Шум и гром, как лавина, потрясли всю набережную и так же быстро затихли вдали в улицах города. Экипажи катились все реже и реже, и опять стало слышно, словно на пустынном берегу, мерное и задумчивое дыхание моря. Мижуев еще раз дошел до конца набережной, где ярко горела кофейня, набитая гомонящими красноголовыми турками, и повернул назад.
Ближе к городскому саду начали попадаться обычные гуляющие. Прошел офицер с молоденькой дамочкой, покачивающей своими гибкими обтянутыми бедрами, прошли два-три сытых господина с кроваво пламенеющими сигарами в зубах. Потом пробежала кучка звонких барышень, опахнувших Мижуева тонким запахом духов и легким ветром юбок, оглушивших смехом и говором. А потом встретился и знакомый старичок генерал, с узенькими бачками и широчайшими красными лампасами. С ним шла хорошенькая девушка, бросавшаяся в глаза нежным румянцем и целомудренно строгим гимназическим платьем.

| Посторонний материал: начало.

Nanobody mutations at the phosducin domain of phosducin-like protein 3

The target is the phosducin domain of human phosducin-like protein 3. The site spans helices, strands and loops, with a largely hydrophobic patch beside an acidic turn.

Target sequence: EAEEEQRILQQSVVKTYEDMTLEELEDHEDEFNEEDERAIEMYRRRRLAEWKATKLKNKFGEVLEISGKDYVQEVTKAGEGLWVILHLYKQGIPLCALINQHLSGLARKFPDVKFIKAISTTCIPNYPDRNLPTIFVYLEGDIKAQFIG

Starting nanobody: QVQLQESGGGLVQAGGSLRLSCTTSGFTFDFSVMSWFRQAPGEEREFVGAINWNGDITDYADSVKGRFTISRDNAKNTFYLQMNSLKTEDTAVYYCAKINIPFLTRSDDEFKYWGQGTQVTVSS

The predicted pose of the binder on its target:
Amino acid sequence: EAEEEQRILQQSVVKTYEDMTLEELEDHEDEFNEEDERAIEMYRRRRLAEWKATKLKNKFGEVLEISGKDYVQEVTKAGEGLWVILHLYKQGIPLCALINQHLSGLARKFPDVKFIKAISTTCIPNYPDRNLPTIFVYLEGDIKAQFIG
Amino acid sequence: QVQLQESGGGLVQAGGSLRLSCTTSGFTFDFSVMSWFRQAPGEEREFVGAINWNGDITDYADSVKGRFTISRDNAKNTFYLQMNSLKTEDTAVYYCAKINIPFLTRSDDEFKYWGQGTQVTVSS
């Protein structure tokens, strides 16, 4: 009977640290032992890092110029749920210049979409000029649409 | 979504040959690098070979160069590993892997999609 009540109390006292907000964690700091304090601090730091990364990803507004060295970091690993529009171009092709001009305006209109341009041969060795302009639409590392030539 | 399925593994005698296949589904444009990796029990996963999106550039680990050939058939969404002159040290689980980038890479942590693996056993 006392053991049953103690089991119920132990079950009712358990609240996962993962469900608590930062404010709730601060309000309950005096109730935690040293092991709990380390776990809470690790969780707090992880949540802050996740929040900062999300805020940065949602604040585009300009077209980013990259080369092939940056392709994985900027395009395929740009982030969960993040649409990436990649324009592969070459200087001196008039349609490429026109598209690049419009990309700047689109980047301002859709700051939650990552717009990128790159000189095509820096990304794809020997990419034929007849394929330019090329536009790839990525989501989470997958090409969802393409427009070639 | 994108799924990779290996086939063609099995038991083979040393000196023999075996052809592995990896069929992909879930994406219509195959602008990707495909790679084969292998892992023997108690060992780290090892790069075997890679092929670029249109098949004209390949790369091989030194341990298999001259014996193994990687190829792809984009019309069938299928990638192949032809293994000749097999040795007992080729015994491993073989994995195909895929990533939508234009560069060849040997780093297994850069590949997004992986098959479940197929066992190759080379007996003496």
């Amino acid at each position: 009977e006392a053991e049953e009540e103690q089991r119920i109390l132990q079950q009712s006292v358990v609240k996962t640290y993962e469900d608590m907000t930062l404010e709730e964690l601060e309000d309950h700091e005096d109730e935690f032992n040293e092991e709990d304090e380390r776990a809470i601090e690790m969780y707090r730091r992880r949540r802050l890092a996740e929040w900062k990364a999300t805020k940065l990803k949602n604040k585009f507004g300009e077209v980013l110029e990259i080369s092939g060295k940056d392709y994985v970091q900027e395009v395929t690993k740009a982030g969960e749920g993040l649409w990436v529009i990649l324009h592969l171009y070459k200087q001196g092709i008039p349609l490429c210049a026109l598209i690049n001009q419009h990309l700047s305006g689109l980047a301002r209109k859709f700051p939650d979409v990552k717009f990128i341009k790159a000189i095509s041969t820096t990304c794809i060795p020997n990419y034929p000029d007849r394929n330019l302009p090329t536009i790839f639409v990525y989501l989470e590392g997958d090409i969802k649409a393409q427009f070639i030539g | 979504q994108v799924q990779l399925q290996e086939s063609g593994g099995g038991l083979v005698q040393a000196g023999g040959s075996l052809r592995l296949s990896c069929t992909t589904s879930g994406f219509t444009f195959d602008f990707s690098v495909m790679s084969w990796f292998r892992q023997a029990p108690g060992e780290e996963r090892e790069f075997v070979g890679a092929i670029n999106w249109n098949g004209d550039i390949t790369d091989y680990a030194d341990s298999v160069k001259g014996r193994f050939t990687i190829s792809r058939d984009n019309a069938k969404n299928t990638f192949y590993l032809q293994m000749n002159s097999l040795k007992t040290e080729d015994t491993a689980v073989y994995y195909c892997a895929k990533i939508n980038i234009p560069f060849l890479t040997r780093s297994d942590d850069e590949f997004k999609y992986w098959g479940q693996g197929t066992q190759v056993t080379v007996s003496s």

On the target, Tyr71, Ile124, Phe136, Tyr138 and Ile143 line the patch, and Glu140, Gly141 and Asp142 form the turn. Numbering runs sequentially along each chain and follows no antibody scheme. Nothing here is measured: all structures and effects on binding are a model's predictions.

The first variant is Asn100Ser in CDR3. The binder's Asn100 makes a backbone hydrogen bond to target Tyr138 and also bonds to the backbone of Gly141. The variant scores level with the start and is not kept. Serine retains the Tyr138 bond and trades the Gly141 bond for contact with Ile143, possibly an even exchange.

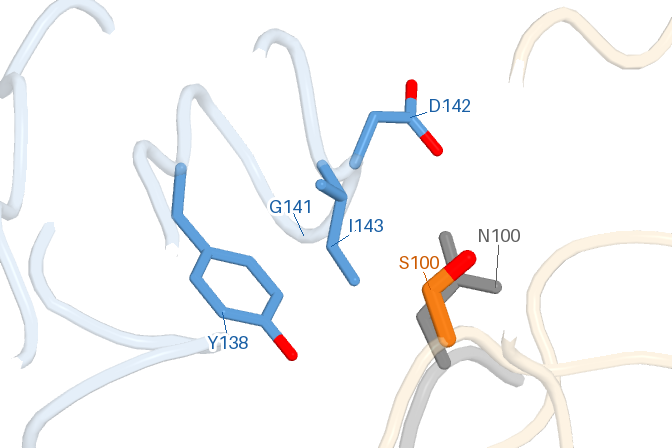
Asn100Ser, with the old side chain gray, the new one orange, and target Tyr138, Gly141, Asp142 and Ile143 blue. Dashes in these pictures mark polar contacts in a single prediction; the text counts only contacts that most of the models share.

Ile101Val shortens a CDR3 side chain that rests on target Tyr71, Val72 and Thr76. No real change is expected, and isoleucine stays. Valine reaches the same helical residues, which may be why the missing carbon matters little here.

Увидав Мижуева, генерал заторопился и еще издали стал улыбаться и раскланиваться, слегка подволакивая правую ножку. Обыкновенно он боялся Мижуева и не подходил, когда тот был один, но теперь ему так захотелось блеснуть перед дочерью своим знакомством с миллионером, что он решился. Маленькая наивная гордость засияла у него в глазах и даже в голосе, когда он, развязнее, чем следовало, проговорил:
— А, Федор Иванович!.. Гуляете?.. Как здоровье?
— Здравствуйте, — ласково, но с незаметным для себя невольным высокомерием ответил Мижуев, небрежно приподнимая шляпу.
— Позвольте, — робея, но уже не Мижуева, как будто чего-то иного, представил генерал, — это вот моя дочь… Нюрочка.
Мижуев пожал теплую, совсем трепетную ручку. Она и вся была такая трепетная и теплая, как ранняя весна. И когда приподняла на Мижуева влажные темные глаза, он невольно улыбнулся ей. И она улыбнулась.
Пошли дальше втроем. Генерал суетился и молол какую-то чепуху, стараясь ободрить смутившуюся девушку и показать ей, что он с этим миллионером — свой брат. Сначала он даже стал без нужды фамильярен и после одной довольно неудачной шутки попытался слегка обнять Мижуева за талию. Но вовремя не посмел. Эта фамильярность не понравилась Мижуеву, и он стал холоден.